Tem gente que não gosta do nome. Eu acho bonito. Tem também cereja-do-mato, mas este é o nome também de outra cereja, a do Rio Grande, também da Mata Atlântica, também brasileira. Grumixama, pelo menos, é só ela e não é lá nenhuma cagaita, este sim um nominho complicado. Gru lembra uma coisa capsular suculenta, sei lá. É isto que me chama. 

Mas para não ir sozinha, chamei minha amiga e vizinha Veronika, que gosta de andar a pé. Combinei que colheríamos de "a meia", como diz meu pai. O menino João veio também porque achou divertida a ideia da colheita e também o nome. Chegamos e o chão estava pintado de frutinhas caídas. Nos galhos havia tantas, mas tantas, que o que tiramos não chegou a fazer cócegas na árvore. Pegamos as que estavam nos ramos mais baixos, mas chegou uma hora que Veronika decidiu escalar e aí a coisa rendeu.



Na volta pra casa, com a cesta cheia (e também uns galhos para umas experiências), fomos dividir conforme o combinado, meio a meio. O João estava bem preocupado: como faríamos para não haver injustiças?  Dividimos a olho em duas tigelas iguais. Como ele ainda não estava muito convencido da equidade da partilha, achei que o melhor a fazer seria usar uma balança. E uma balança nas mãos de uma criança é sempre uma brincadeira. Um jeito divertido de se treinar matemática. Uma pra cá, outra pra lá, divide a diferença em dois. Soma o peso das duas tigelas e divide ao meio, vai um, menos um, e acertamos em 1700 g pra um e 1699 g para outro. Como eles estavam em dois, levaram a maior parte e, pronto, não se fala mais nisto.

Pensei em fazer algo com as frutinhas, mas estou vendo que não vai sobrar. Meus dedos estão roxos e minha boca, idem. Um tanto delas foi para um vidro com cachaça para, depois de uns dias, virar licor. Depois eu conto como ficou.

Agora, só pra você saber: grumixama é parente da pitanga, família das Mirtáceas e é originária da Mata Atlântica, da Bahia a Santa Catarina.

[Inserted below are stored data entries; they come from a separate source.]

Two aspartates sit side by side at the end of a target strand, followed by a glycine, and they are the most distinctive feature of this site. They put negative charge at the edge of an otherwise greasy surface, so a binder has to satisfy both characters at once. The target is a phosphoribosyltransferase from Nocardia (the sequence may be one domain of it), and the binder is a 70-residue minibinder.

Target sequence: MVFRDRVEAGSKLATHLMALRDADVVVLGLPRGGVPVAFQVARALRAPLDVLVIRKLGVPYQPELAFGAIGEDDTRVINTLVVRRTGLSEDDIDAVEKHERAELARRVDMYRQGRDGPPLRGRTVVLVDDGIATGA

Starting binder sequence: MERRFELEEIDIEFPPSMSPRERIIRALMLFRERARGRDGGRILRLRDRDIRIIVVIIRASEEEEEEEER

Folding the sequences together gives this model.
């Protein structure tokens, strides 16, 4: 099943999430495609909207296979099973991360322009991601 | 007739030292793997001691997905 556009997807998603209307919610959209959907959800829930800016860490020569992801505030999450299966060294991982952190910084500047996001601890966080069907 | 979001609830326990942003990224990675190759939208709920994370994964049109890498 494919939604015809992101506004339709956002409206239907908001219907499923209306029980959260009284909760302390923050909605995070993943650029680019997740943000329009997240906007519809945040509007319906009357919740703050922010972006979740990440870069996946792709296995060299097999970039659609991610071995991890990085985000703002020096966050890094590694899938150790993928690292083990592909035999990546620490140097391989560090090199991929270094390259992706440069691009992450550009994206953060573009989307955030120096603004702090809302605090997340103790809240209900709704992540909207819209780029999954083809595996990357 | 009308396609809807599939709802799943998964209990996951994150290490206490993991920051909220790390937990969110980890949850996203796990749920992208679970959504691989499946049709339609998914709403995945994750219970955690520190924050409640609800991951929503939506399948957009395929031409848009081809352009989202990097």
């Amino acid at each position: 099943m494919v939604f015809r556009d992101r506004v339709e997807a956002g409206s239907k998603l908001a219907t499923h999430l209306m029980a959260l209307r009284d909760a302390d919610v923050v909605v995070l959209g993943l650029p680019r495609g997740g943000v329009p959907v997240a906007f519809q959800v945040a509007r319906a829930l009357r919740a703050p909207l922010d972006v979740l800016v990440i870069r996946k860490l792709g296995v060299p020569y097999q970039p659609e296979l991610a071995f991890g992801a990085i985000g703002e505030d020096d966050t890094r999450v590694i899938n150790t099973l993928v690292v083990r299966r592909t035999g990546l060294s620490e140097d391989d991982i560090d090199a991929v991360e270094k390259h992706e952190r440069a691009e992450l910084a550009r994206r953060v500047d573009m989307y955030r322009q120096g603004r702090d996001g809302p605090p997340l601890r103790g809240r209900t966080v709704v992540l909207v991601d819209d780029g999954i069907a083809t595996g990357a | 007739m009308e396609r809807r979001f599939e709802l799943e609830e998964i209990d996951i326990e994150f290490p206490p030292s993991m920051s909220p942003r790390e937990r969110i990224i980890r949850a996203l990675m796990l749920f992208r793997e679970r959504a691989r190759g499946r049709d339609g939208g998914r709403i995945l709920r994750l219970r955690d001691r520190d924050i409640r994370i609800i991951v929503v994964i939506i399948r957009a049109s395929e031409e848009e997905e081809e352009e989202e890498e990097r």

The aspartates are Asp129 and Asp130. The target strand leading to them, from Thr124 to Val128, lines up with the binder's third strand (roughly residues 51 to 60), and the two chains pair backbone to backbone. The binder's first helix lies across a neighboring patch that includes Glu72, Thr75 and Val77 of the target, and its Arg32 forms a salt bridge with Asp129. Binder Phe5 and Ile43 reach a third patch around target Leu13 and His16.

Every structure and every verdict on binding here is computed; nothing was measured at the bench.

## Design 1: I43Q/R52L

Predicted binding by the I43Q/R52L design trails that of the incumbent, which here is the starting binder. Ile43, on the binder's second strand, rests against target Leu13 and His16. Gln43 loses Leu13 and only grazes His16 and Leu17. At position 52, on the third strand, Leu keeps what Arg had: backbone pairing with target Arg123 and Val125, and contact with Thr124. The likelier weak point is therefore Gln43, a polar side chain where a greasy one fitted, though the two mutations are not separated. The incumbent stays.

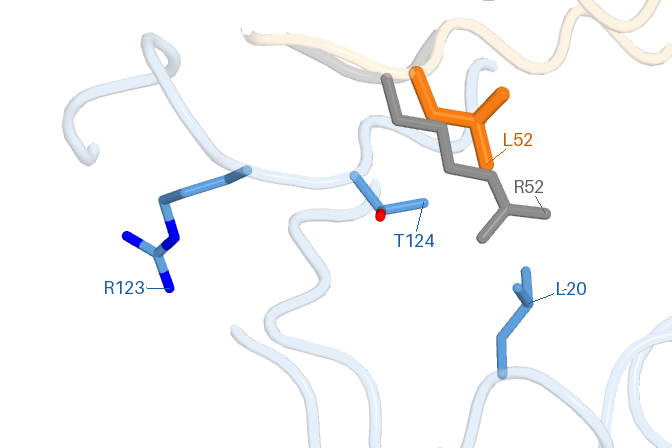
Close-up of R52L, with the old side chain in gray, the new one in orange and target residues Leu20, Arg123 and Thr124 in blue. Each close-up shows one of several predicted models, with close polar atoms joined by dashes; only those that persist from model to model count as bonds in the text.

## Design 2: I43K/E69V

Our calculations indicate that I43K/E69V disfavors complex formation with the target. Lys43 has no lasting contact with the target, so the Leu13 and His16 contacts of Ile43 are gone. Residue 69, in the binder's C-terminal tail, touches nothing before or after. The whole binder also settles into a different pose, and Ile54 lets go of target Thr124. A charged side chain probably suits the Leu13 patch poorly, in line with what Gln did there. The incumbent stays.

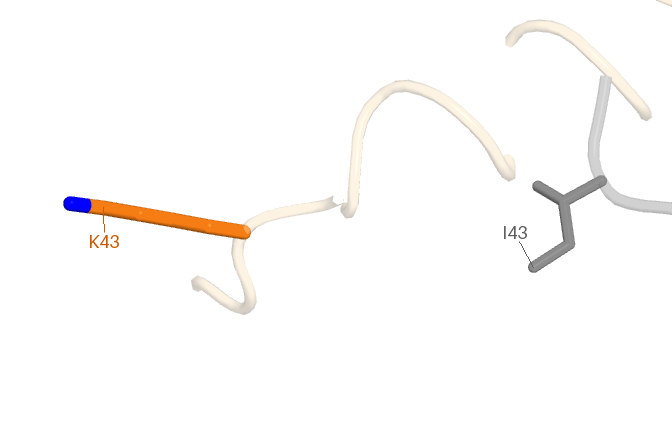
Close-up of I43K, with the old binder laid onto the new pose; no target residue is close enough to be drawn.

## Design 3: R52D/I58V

O nome vem do tupi, mas o que significa, não sei, pois numa rápida pesquisa no Museu da Casa Brasileira vejo que, no relato dos viajantes, as frutinhas eram chamadas de comixá ou comichã. Veja abaixo: 

O licor, para ir curtindo



"Nas campinas há outra árvore, a que chamam ubucaba [...] dá umas frutas pretas e miúdas como murtinhos, que se comem, e têm sabor mui sofrível. Mondururu é outra árvore que da umas frutas pretas, tamanhas como avelãs, que se comem todas, lançando-lhes fora umas pevides brancas que têm, a qual fruta é muito saborosa. Há outra árvore como laranjeira, que se chama comichã [grumixama], a qual carrega todos os anos de umas frutas vermelhas, tamanhas e de feição de murtinhos que se comem todas lançando-lhes fora uma pevide preta que têm, que é a semente desta árvore grande que dá fruto do mesmo nome tamanho como cerejas, de cor vermelha, e muito doce [...]. Cambuí [goiabeira do mato] é uma árvore delgada [...] a qual dá flor branca, e o fruto amarelo do mesmo nome; do tamanho, feição e cor das maçãs de anáfega. Esta fruta é mui saborosa, e tem ponta de azedo [...]"  Nota da edição comentada por Pirajá da Silva.
1587 Recôncavo, Bahia
SOUSA, Gabriel Soares de. Tratado Descritivo do Brasil (1587). São Paulo, EDUSP/ Companhia Editorial Nacional, 1971. p. 194


"[...] um fruto a que chamam 'pequi'[...] que dá no seu miolo quase um como clarificado de açúcar mui gostoso; 'quamocá', outra fruta, vermelha, semelhante a ginjas; 'iba-mirim', como limões: 'uti', fruta comprida, gostosa no comer: 'ubacropari', como pêssegos; 'comixa', fruta miúda, a feição de murtinhos; 'grexiuruba', outra a modo de zamboa: 'eycajerús', de modo de ameixas mousinhas; 'não-taia-ambús'são semelhantes à ameixas brancas; 'ubaperunga', como uvas bastardas pequenas, que dão mostra de nêsperas; 'ubapitanga', da feição de ginjas; 'tatajuba', semelhante a pêssego, de cuja planta comida a raiz mata a sede [...] 'morosis', que são apropriados a murtinhos [...] 'mamão'[...] muito adocicado; 'araçá'[...] de muito gosto, do qual se faz boa marmelada; há outro modo de 'araçá', por sobrenome 'açú', por ser maior e mais estimado para se comer [...]. Estas são as frutas [...] que os moradores do Brasil por negligência deixam estar até agora agrestes, espalhadas pelos matos, as quais, se forem cultivadas, se avantajariam em bondade e gosto."
1618 Nordeste
GANDAVO, Pero de Magalhães. Diálogos das Grandezas do Brasil (1618). Introdução de Capistrano de Abreu, Notas de Rodolpho Garcia, Rio de Janeiro, Oficina Industrial Gráfica, 1930. p. 207

"Ele mostrou-me então a casa [...] consistindo apenas de três peças [...] seu escritório [...] seu quarto de dormir [...] e um terceiro quarto, ocupado com barris de vinho de laranja, e potes de licor feito de grumixama, pelo menos tão gostoso como a aguardente de cerejas, com que aliás se parece. São os produtos de sua fazenda [...]"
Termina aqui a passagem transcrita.